疫情之下,為什麼我們不拋棄老人?


疫情之下,為什麼我們不拋棄老人?

現代社會,老人是個人人避之唯恐不及的稱呼。曾經是匈奴人特點的“貴壯賤老”正在主宰全世界。


01


《史記·匈奴列傳》中有這樣一句話:(匈奴人)壯者食肥美,老者食其餘。貴壯健,賤老弱。


司馬遷特意寫出匈奴人“貴壯賤老”,顯然是因為強烈的對比給他留下了深刻的印象。漢朝這邊講究的是“以孝治天下”。漢朝的皇帝,諡號的全稱中都帶有一個“孝”字,完整的諡號是漢孝文帝、漢孝景帝、漢孝武帝等等。漢文帝、漢景帝、漢武帝都是簡稱。


一邊是以孝治天下,尊老敬老;一邊是貴壯賤老,厭老棄老。差別怎麼會這麼大呢?


其中原因不難理解。匈奴人是遊牧民族,逐水草而居,生活變動不定。這種生活方式對人的體力、適應力要求很高。老年人年老體衰,跟著走都費勁,沒多大用處。不但沒用處,還成為拖累。“貴壯賤老”從個體的角度看,很殘忍,但從整體的角度看,有其合理性和不可避免性。


中原王朝則屬是定居農耕的生活方式。穩定生活是常態,遷徙流動是特殊。在定居生活中,老年人體力不足的短板不太明顯。另一方面,雖然體力不如年輕人,但老年人的經驗、知識往往遠勝於年輕人,反而有寶貴的價值。這是農耕社會普遍尊老敬老的原因所在。
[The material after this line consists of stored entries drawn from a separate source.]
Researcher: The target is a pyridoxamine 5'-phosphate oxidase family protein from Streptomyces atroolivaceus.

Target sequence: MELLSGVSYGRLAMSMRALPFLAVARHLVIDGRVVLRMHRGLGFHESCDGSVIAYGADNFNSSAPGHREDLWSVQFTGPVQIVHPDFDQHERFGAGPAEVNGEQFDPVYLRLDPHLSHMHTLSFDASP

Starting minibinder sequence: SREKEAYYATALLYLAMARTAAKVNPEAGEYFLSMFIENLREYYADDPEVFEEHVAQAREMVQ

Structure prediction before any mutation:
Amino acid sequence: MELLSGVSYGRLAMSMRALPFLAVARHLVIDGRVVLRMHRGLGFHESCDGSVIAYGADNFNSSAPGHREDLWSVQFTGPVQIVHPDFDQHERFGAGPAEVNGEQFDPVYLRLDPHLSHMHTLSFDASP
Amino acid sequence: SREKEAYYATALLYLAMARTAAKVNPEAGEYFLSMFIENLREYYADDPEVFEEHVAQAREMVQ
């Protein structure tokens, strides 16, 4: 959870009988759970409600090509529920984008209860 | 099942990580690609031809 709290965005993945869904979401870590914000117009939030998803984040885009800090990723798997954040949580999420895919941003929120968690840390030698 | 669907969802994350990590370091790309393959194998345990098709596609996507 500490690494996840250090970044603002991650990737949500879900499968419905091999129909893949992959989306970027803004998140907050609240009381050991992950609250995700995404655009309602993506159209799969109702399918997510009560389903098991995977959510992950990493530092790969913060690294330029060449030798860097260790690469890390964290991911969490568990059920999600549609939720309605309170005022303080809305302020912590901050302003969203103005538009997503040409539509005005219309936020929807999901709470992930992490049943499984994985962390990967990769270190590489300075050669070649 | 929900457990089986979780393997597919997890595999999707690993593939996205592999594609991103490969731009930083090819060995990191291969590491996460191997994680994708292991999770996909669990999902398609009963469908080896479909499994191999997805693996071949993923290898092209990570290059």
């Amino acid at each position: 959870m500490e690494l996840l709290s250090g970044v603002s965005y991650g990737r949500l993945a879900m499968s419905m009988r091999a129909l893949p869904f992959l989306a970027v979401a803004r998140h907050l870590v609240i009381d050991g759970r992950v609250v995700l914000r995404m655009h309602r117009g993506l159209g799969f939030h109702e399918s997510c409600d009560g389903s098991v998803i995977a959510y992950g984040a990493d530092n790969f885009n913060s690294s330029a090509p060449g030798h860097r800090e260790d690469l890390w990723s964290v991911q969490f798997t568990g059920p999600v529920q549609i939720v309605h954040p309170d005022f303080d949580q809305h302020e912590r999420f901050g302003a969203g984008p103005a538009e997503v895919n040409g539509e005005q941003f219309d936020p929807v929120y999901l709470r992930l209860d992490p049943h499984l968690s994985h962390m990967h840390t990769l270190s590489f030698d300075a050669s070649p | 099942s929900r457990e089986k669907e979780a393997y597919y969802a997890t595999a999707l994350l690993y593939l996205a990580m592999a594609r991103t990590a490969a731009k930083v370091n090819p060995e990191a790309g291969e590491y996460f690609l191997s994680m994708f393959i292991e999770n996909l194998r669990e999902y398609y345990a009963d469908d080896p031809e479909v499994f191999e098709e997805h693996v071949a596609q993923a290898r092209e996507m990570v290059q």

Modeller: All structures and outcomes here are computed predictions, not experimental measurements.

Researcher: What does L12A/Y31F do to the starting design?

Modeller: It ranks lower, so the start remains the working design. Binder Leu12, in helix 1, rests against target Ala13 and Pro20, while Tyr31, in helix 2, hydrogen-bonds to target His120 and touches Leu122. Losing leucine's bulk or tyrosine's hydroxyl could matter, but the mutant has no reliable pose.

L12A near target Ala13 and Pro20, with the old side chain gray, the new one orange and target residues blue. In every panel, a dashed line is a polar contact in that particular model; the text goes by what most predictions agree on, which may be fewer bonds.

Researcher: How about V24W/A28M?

實際上,尊老敬老還有更內在、更深刻的作用和意義。對定居人群來說,組織、協調、優化人際關係,特別重要。大家長期生活在一起,抬頭不見低頭見,各種利益關係複雜糾葛,難分彼此。如果人際關係處理不好,日子怎能過好?而老年人的存在,對維持家族、村社的和諧關係,特別重要。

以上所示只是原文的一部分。